Readers may remember that in last year’s summer issue on labor we talked about a roundtable organized by MR for activists in the labor movement and held in our office in New York last March. The idea was to provide a forum for labor activists to establish connections among themselves and to discuss issues of common interest at a particularly important historical moment, at a time when the labor movement in various parts of the world, including the United States, is beginning to show signs of renewal. We also hoped to revive the long dormant connection between the socialist left and the labor movement, and we were very pleased to discover that people within the movement were anxious to work with us too.
The discussion, as we reported at the time, was very encouraging, and it was agreed that more such events should be organized in other parts of the United States. In January of this year, MR co-sponsored another roundtable, this time in Los Angeles. Fernando Gapasin (co-author with Michael Yates of the piece on “Organizing the Unorganized” in our summer issue), from the UCLA Labor Center and a long time labor activist and organizer, brought together a diverse group from the local labor community in a room provided by the Pilipino Worker’s Center.

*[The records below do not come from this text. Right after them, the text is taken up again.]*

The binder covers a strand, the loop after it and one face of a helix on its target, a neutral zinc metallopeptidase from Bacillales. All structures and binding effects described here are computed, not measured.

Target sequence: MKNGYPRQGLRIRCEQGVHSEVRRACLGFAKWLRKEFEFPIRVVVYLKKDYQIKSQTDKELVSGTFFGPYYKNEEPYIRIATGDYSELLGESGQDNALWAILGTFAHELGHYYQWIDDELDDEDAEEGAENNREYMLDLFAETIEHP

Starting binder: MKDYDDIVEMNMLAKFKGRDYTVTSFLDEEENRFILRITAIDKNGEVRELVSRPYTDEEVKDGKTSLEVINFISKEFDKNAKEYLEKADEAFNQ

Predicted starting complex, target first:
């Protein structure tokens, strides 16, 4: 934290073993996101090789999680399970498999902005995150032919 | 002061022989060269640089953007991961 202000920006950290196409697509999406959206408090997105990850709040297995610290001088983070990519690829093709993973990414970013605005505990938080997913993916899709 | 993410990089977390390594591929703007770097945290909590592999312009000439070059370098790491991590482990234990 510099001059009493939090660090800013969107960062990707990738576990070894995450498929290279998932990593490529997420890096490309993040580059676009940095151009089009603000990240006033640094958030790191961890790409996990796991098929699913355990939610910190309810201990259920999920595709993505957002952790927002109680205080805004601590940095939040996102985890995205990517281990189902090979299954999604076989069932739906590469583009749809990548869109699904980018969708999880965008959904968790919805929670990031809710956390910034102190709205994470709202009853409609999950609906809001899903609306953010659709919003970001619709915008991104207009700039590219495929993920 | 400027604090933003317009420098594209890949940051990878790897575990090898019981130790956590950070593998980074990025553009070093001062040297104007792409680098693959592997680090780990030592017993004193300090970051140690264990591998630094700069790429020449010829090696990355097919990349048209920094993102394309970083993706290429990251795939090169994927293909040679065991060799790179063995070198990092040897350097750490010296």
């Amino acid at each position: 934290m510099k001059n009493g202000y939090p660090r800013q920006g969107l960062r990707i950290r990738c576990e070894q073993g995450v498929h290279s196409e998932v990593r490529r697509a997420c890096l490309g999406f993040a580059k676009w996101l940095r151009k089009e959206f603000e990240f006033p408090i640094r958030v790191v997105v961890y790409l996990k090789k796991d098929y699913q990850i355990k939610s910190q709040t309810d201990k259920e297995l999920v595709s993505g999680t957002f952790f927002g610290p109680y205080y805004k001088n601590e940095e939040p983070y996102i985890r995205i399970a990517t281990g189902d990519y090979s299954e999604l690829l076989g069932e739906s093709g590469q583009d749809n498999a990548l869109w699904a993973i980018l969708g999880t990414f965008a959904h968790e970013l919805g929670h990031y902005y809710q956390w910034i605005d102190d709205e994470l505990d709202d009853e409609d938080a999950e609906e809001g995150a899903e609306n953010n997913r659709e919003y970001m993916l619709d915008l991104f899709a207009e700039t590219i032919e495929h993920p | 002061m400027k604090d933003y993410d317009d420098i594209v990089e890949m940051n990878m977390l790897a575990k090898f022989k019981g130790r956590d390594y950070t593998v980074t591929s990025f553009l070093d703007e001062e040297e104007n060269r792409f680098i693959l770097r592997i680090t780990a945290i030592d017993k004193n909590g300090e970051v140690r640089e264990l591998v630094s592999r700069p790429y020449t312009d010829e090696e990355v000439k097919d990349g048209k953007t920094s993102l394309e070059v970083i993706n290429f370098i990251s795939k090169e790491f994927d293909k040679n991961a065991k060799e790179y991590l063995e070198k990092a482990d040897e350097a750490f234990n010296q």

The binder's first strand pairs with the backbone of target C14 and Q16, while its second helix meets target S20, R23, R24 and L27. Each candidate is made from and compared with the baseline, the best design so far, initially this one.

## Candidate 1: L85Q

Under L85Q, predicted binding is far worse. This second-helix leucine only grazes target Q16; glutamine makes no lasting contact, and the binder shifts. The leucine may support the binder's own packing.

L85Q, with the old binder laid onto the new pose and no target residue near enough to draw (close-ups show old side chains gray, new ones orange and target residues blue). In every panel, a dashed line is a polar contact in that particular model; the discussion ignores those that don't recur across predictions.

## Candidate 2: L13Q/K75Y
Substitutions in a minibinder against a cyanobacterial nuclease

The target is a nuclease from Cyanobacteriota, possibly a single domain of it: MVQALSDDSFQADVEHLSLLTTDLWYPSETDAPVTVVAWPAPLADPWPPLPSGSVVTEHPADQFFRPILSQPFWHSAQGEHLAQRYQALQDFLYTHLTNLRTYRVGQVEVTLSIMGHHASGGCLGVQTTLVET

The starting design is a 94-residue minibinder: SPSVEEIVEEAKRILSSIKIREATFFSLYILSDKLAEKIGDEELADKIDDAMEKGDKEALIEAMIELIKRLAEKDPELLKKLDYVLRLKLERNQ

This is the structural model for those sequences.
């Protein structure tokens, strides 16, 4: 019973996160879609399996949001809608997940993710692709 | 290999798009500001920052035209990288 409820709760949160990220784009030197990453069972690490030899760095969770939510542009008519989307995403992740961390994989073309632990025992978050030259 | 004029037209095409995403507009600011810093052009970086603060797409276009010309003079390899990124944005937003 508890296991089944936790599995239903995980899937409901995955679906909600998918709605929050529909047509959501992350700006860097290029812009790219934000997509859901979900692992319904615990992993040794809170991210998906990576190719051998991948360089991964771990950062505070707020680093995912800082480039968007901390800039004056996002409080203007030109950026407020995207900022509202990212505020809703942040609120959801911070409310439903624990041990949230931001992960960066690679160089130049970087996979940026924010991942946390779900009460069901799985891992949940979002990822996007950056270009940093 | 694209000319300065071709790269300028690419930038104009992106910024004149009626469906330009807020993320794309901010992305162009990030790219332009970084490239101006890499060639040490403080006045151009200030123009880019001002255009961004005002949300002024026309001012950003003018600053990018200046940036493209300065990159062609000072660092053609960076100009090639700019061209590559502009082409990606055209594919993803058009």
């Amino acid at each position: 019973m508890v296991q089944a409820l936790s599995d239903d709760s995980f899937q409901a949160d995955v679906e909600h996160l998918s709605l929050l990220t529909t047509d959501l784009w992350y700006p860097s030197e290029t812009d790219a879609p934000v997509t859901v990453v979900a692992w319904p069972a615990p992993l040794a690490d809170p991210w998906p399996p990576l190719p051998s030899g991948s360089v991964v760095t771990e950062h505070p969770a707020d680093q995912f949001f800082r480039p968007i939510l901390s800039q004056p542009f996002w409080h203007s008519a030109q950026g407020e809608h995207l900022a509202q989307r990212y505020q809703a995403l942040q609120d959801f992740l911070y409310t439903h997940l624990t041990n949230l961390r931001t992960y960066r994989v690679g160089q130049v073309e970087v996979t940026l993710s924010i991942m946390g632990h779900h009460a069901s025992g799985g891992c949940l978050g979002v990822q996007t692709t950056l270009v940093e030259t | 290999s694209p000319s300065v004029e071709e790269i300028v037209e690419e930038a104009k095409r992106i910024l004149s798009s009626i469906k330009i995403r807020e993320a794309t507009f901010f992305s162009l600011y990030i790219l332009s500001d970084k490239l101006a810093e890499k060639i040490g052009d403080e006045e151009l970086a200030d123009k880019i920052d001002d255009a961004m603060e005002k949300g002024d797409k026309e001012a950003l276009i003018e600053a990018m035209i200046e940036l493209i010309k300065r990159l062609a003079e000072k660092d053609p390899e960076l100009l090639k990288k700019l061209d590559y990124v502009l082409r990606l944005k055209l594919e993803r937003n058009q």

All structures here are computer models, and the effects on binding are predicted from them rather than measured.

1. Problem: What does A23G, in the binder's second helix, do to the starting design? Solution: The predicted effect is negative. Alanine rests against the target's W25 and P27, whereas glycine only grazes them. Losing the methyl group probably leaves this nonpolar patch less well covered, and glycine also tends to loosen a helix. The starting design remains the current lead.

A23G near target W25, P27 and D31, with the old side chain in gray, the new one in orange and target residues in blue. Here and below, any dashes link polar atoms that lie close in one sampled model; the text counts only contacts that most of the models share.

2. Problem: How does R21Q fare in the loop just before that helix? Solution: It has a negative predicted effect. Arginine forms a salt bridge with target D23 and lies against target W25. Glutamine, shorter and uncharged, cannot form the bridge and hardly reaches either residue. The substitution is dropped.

With a caution that is customary for any such meeting, Fernando invited about 40 people, with the expectation that about 20 would show up. In the event, there were more than 40 people there. Two things were especially remarkable about the people who came: their ethnic diversity (as you might expect in Los Angeles) and, more surprisingly, the number of young people—lots of activists in their twenties.

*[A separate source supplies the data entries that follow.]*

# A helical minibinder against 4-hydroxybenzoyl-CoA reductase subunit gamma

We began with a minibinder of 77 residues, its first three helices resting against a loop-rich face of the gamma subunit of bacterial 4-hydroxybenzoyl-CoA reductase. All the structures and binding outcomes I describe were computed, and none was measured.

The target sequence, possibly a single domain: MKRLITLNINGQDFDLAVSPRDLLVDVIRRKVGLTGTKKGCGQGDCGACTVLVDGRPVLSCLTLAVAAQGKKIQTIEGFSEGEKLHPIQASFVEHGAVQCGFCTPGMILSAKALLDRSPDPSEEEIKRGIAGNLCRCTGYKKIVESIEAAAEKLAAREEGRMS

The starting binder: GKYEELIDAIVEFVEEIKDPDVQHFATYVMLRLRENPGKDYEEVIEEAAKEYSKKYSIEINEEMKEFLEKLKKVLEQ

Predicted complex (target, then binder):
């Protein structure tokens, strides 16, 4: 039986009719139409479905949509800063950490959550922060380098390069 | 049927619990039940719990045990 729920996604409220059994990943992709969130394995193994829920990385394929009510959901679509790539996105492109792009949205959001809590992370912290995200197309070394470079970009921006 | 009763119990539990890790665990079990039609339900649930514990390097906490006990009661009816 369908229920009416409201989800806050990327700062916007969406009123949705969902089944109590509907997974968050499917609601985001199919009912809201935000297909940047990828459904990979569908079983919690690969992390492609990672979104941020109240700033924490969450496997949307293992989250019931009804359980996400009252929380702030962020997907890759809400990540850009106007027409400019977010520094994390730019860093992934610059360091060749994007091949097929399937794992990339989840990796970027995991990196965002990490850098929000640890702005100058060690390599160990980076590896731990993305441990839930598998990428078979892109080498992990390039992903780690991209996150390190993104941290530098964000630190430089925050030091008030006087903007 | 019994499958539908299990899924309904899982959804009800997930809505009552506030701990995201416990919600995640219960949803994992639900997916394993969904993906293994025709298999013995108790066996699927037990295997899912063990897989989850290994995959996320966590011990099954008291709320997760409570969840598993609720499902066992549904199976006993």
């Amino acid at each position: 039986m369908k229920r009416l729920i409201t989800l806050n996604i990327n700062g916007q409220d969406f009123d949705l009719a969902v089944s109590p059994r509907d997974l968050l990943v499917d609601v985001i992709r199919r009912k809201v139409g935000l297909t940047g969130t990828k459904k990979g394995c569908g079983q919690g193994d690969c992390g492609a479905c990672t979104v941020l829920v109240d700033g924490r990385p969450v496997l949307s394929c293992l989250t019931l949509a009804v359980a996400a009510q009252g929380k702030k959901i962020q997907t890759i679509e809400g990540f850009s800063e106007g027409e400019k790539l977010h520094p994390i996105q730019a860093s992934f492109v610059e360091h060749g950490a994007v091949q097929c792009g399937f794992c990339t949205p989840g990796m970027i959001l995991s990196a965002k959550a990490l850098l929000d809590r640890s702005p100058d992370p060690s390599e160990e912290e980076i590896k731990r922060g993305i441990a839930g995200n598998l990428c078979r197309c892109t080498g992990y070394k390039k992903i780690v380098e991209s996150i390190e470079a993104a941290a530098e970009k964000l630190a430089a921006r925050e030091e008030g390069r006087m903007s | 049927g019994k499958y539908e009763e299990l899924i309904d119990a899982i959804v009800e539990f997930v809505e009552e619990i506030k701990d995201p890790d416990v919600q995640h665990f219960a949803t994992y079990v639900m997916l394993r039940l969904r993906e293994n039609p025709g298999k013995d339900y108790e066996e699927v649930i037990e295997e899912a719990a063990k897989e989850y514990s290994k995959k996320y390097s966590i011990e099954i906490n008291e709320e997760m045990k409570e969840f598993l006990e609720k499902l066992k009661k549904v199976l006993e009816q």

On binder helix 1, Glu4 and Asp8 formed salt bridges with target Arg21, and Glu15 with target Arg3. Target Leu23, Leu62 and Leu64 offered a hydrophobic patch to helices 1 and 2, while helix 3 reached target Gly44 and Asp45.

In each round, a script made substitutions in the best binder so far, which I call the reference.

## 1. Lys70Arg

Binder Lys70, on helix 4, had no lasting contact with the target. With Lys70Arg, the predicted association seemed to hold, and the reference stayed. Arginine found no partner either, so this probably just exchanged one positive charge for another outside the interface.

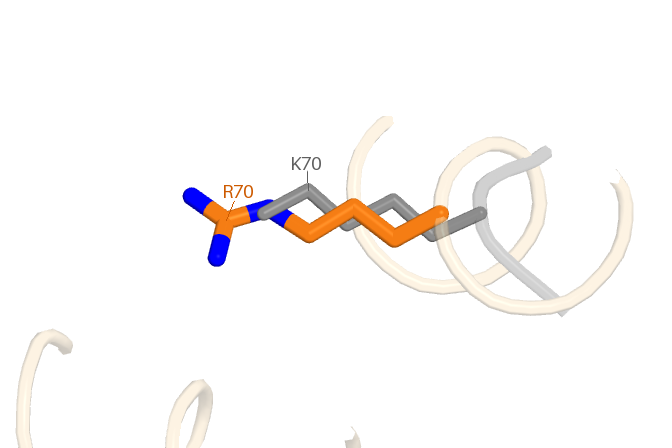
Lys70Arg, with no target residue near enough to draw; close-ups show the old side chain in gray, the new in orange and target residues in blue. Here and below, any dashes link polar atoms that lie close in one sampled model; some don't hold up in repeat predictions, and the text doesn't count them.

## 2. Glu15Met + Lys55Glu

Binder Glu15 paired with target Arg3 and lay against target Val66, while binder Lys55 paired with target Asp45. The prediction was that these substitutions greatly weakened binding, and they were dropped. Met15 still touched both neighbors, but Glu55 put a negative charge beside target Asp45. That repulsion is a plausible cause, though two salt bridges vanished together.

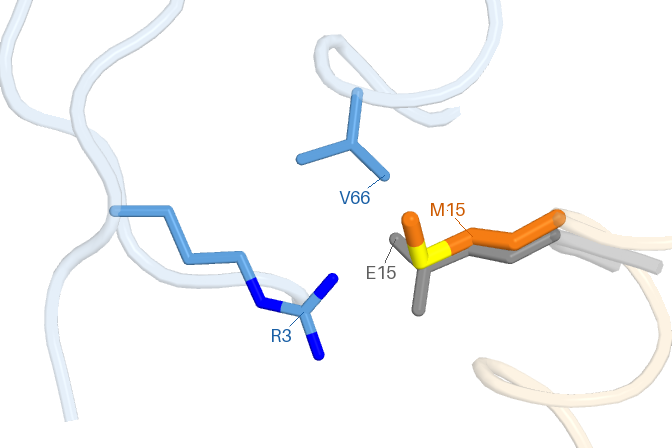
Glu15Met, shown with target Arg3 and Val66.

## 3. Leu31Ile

MR was represented by Ellen, who made some introductory comments, as did Fernando, Bill Fletcher (Education Director of the AFL-CIO, who had been the moderator of our first roundtable and who is already busy organizing more such events in other cities—for instance, in Atlanta and the Bay Area in California), Eric Mann (L.A. Labor/Community Strategy Center), Jay Mendoza (Pilipino Worker’s Center), and Anibel Comelo (UCLA Labor Center, and actively involved in recruiting young labor organizers). The introductory remarks were short, followed by a lively discussion, with wide participation by most of those present. What was supposed to be a two hour session turned out to be closer to four hours, and every time Fernando suggested a break, the participants insisted on continuing the discussion.
Inevitably in such a large and diverse gathering, with so many urgent issues facing labor today, and so many people very eager to discuss them, the discussion ranged widely and freely. But some general and common concerns came through very clearly.

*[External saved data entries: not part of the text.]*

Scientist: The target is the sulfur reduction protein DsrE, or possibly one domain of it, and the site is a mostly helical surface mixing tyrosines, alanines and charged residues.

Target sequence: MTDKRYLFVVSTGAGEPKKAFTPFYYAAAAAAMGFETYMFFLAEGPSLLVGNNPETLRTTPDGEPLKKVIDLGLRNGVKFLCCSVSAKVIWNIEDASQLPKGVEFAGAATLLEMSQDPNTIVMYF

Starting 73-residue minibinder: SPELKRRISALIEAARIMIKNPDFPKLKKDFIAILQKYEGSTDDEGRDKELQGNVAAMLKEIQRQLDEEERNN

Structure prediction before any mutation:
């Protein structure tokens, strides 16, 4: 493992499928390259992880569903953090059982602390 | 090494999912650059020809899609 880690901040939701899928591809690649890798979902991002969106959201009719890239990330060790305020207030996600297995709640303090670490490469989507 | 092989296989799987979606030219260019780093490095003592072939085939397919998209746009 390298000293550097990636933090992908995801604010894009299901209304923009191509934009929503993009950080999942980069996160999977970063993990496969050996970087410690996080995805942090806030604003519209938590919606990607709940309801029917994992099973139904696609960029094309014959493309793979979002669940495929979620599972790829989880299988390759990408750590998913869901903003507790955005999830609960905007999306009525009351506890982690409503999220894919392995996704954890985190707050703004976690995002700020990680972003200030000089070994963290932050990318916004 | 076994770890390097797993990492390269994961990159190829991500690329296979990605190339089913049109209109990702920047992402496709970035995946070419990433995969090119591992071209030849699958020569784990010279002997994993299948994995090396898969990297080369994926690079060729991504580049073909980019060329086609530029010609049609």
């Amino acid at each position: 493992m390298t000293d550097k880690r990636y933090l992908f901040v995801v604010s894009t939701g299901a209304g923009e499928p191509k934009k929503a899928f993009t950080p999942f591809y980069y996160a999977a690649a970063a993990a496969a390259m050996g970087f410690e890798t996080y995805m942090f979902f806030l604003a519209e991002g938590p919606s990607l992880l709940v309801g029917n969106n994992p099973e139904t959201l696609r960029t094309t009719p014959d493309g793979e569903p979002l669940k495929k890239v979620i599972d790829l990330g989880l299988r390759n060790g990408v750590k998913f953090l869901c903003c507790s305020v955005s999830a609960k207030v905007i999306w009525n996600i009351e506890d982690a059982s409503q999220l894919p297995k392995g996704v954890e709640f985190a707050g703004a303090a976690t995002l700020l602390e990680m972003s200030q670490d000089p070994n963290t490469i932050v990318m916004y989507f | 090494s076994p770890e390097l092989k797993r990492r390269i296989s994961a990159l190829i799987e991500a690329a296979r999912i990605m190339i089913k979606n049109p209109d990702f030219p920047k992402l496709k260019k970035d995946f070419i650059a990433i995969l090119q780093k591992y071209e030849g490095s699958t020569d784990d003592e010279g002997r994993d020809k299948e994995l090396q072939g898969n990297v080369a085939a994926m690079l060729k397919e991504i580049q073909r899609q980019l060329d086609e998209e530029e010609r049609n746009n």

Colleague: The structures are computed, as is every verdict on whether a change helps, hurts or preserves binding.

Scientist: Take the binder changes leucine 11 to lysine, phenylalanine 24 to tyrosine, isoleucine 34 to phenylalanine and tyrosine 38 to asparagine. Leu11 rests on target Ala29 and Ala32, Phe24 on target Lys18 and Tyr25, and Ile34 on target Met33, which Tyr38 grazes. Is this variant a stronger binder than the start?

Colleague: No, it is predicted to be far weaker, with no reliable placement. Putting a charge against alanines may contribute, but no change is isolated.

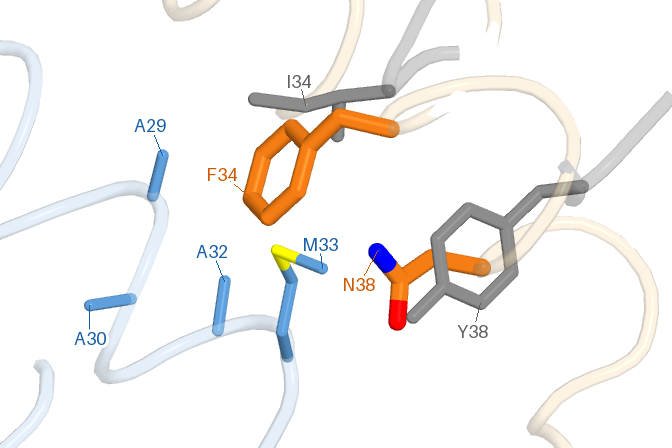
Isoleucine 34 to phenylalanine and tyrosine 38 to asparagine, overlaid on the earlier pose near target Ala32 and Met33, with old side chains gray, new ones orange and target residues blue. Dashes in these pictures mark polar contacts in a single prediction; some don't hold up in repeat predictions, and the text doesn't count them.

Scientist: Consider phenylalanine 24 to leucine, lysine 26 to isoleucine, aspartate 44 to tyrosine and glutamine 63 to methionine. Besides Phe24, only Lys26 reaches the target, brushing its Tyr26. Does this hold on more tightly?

Much was said about the “window” opened by the recent changes in the AFL-CIO. But apart from the danger that the window may already be closing, with a backlash and renewed red-baiting already coming to the surface, people clearly felt that there was only so much that could ever be expected from the official labor movement. There were some hints of the tension that has always plagued the left in its relations with organized labor: the pressures operating on socialists who work within a relatively conservative union apparatus—on the grounds that, for better or worse, these are the largest existing organizations of the working class—and the requirements of activists outside the union structure, whether socialists or other kinds of militant movement organizers. But this tension for the most part stayed below the surface. What’s really needed, those present kept saying—and this theme may have been the most persistent of the whole discussion—was rank-and-file democracy.
It’s true that the workers represented at this meeting typically belonged to lower paid sectors often neglected by the mainstream labor movement, sectors in which people of color are, of course, disproportionately represented. So racial and ethnic divisions no doubt reinforced the sense of a division between labor “bureaucrats” and the movement’s rank and file. But though the problems of racism certainly represented an important undercurrent, it’s interesting that the issue was not formulated as a problem of racism but as a problem of democracy and power from below.
The other major point that surfaced repeatedly was the need for a “vision.” Before the meeting, we had been led to expect that there would be a division between those who were solely concerned with day-to-day organizational problems and the pressures of everyday activism, and those who were interested in larger questions and ideological struggle. But though one or two comments were made about the dangers of ideological abstraction at the expense of practical activism, in general that division was surprisingly muted. Many people insisted on the importance of a “vision”—the kind of larger vision that used to inspire socialist activists—in the process of organizing workers for day-to-day struggles.
This meeting in LA confirmed our view that things are happening, that there are new energies and new possibilities of struggle. We want to continue to help in any way we can.